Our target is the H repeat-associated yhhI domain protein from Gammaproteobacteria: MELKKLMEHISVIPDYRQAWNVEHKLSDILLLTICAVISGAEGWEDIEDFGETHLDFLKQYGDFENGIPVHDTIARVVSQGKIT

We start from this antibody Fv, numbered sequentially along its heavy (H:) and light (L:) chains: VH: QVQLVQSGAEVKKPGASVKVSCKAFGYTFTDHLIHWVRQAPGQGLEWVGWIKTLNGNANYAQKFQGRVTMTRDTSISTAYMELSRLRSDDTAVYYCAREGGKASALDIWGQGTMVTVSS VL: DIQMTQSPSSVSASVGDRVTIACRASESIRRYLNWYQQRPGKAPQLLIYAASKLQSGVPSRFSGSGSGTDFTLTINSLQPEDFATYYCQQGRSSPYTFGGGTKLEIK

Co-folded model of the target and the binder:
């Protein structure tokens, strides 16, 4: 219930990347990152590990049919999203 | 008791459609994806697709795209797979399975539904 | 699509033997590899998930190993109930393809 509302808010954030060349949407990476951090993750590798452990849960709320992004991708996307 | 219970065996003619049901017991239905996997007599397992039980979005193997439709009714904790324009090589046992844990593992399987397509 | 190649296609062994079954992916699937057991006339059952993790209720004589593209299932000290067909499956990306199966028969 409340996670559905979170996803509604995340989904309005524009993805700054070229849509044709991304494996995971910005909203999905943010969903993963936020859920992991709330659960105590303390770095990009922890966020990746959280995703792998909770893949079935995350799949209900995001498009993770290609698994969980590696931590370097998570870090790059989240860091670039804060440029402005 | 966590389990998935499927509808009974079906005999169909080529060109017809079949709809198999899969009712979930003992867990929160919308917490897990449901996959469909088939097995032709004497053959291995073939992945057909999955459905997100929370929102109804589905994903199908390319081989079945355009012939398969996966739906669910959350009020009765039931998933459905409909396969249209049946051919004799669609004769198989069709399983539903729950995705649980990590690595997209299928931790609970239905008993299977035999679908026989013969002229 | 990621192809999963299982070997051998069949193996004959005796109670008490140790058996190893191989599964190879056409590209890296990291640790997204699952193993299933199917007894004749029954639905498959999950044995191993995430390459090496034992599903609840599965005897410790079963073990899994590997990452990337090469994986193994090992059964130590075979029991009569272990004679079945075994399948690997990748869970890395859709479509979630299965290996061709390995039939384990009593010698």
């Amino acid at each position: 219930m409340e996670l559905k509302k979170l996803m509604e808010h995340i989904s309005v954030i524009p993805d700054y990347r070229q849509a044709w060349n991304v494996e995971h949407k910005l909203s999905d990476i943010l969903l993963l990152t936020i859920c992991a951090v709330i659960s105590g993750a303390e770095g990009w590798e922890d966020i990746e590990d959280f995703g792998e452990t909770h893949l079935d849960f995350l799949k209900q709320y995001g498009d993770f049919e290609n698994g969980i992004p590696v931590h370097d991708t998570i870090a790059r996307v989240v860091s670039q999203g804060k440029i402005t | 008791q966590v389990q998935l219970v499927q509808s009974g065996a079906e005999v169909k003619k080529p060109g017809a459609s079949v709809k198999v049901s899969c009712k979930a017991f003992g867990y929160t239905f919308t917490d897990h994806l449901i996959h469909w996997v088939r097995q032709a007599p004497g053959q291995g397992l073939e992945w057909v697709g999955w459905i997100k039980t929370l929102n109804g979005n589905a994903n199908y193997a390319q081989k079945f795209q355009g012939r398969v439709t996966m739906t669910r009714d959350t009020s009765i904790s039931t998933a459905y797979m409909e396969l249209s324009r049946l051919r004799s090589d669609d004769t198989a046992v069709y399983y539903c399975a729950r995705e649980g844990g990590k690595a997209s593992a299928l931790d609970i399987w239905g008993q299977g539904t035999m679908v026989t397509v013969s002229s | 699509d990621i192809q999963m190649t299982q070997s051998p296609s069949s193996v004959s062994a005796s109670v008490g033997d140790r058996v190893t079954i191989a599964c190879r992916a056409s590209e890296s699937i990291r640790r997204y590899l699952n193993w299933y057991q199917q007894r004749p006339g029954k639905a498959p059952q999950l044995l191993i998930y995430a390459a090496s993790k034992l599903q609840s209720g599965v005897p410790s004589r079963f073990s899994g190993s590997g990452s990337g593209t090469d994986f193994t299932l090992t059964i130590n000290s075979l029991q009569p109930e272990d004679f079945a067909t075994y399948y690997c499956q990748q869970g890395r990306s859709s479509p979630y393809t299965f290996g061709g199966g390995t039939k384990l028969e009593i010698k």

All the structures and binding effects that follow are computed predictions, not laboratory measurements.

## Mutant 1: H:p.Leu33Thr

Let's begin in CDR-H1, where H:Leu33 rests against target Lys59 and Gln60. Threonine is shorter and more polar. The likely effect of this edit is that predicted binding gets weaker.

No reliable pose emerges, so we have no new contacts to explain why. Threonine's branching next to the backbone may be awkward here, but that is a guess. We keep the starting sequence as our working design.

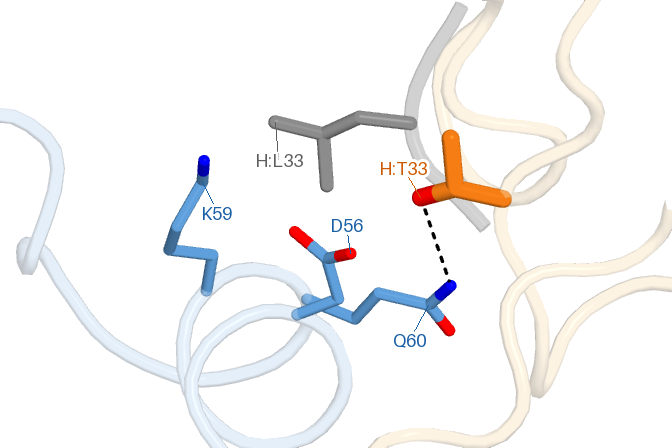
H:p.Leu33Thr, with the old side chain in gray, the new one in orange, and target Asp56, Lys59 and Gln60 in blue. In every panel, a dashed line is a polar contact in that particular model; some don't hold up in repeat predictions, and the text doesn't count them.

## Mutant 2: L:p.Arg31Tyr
☆ ☆ ☆ ☆ ☆
Each word of the data should be repeated exactly, and the pictures left out.

Our target is the H repeat-associated yhhI domain protein from Gammaproteobacteria: MELKKLMEHISVIPDYRQAWNVEHKLSDILLLTICAVISGAEGWEDIEDFGETHLDFLKQYGDFENGIPVHDTIARVVSQGKIT

We start from this antibody Fv, numbered sequentially along its heavy (H:) and light (L:) chains: VH: QVQLVQSGAEVKKPGASVKVSCKAFGYTFTDHLIHWVRQAPGQGLEWVGWIKTLNGNANYAQKFQGRVTMTRDTSISTAYMELSRLRSDDTAVYYCAREGGKASALDIWGQGTMVTVSS VL: DIQMTQSPSSVSASVGDRVTIACRASESIRRYLNWYQQRPGKAPQLLIYAASKLQSGVPSRFSGSGSGTDFTLTINSLQPEDFATYYCQQGRSSPYTFGGGTKLEIK

Co-folded model of the target and the binder:
């Protein structure tokens, strides 16, 4: 219930990347990152590990049919999203 | 008791459609994806697709795209797979399975539904 | 699509033997590899998930190993109930393809 509302808010954030060349949407990476951090993750590798452990849960709320992004991708996307 | 219970065996003619049901017991239905996997007599397992039980979005193997439709009714904790324009090589046992844990593992399987397509 | 190649296609062994079954992916699937057991006339059952993790209720004589593209299932000290067909499956990306199966028969 409340996670559905979170996803509604995340989904309005524009993805700054070229849509044709991304494996995971910005909203999905943010969903993963936020859920992991709330659960105590303390770095990009922890966020990746959280995703792998909770893949079935995350799949209900995001498009993770290609698994969980590696931590370097998570870090790059989240860091670039804060440029402005 | 966590389990998935499927509808009974079906005999169909080529060109017809079949709809198999899969009712979930003992867990929160919308917490897990449901996959469909088939097995032709004497053959291995073939992945057909999955459905997100929370929102109804589905994903199908390319081989079945355009012939398969996966739906669910959350009020009765039931998933459905409909396969249209049946051919004799669609004769198989069709399983539903729950995705649980990590690595997209299928931790609970239905008993299977035999679908026989013969002229 | 990621192809999963299982070997051998069949193996004959005796109670008490140790058996190893191989599964190879056409590209890296990291640790997204699952193993299933199917007894004749029954639905498959999950044995191993995430390459090496034992599903609840599965005897410790079963073990899994590997990452990337090469994986193994090992059964130590075979029991009569272990004679079945075994399948690997990748869970890395859709479509979630299965290996061709390995039939384990009593010698």
């Amino acid at each position: 219930m409340e996670l559905k509302k979170l996803m509604e808010h995340i989904s309005v954030i524009p993805d700054y990347r070229q849509a044709w060349n991304v494996e995971h949407k910005l909203s999905d990476i943010l969903l993963l990152t936020i859920c992991a951090v709330i659960s105590g993750a303390e770095g990009w590798e922890d966020i990746e590990d959280f995703g792998e452990t909770h893949l079935d849960f995350l799949k209900q709320y995001g498009d993770f049919e290609n698994g969980i992004p590696v931590h370097d991708t998570i870090a790059r996307v989240v860091s670039q999203g804060k440029i402005t | 008791q966590v389990q998935l219970v499927q509808s009974g065996a079906e005999v169909k003619k080529p060109g017809a459609s079949v709809k198999v049901s899969c009712k979930a017991f003992g867990y929160t239905f919308t917490d897990h994806l449901i996959h469909w996997v088939r097995q032709a007599p004497g053959q291995g397992l073939e992945w057909v697709g999955w459905i997100k039980t929370l929102n109804g979005n589905a994903n199908y193997a390319q081989k079945f795209q355009g012939r398969v439709t996966m739906t669910r009714d959350t009020s009765i904790s039931t998933a459905y797979m409909e396969l249209s324009r049946l051919r004799s090589d669609d004769t198989a046992v069709y399983y539903c399975a729950r995705e649980g844990g990590k690595a997209s593992a299928l931790d609970i399987w239905g008993q299977g539904t035999m679908v026989t397509v013969s002229s | 699509d990621i192809q999963m190649t299982q070997s051998p296609s069949s193996v004959s062994a005796s109670v008490g033997d140790r058996v190893t079954i191989a599964c190879r992916a056409s590209e890296s699937i990291r640790r997204y590899l699952n193993w299933y057991q199917q007894r004749p006339g029954k639905a498959p059952q999950l044995l191993i998930y995430a390459a090496s993790k034992l599903q609840s209720g599965v005897p410790s004589r079963f073990s899994g190993s590997g990452s990337g593209t090469d994986f193994t299932l090992t059964i130590n000290s075979l029991q009569p109930e272990d004679f079945a067909t075994y399948y690997c499956q990748q869970g890395r990306s859709s479509p979630y393809t299965f290996g061709g199966g390995t039939k384990l028969e009593i010698k």

All the structures and binding effects that follow are computed predictions, not laboratory measurements.

## Mutant 1: H:p.Leu33Thr

Let's begin in CDR-H1, where H:Leu33 rests against target Lys59 and Gln60. Threonine is shorter and more polar. The likely effect of this edit is that predicted binding gets weaker.

No reliable pose emerges, so we have no new contacts to explain why. Threonine's branching next to the backbone may be awkward here, but that is a guess. We keep the starting sequence as our working design.

H:p.Leu33Thr, with the old side chain in gray, the new one in orange, and target Asp56, Lys59 and Gln60 in blue. In every panel, a dashed line is a polar contact in that particular model; some don't hold up in repeat predictions, and the text doesn't count them.

## Mutant 2: L:p.Arg31Tyr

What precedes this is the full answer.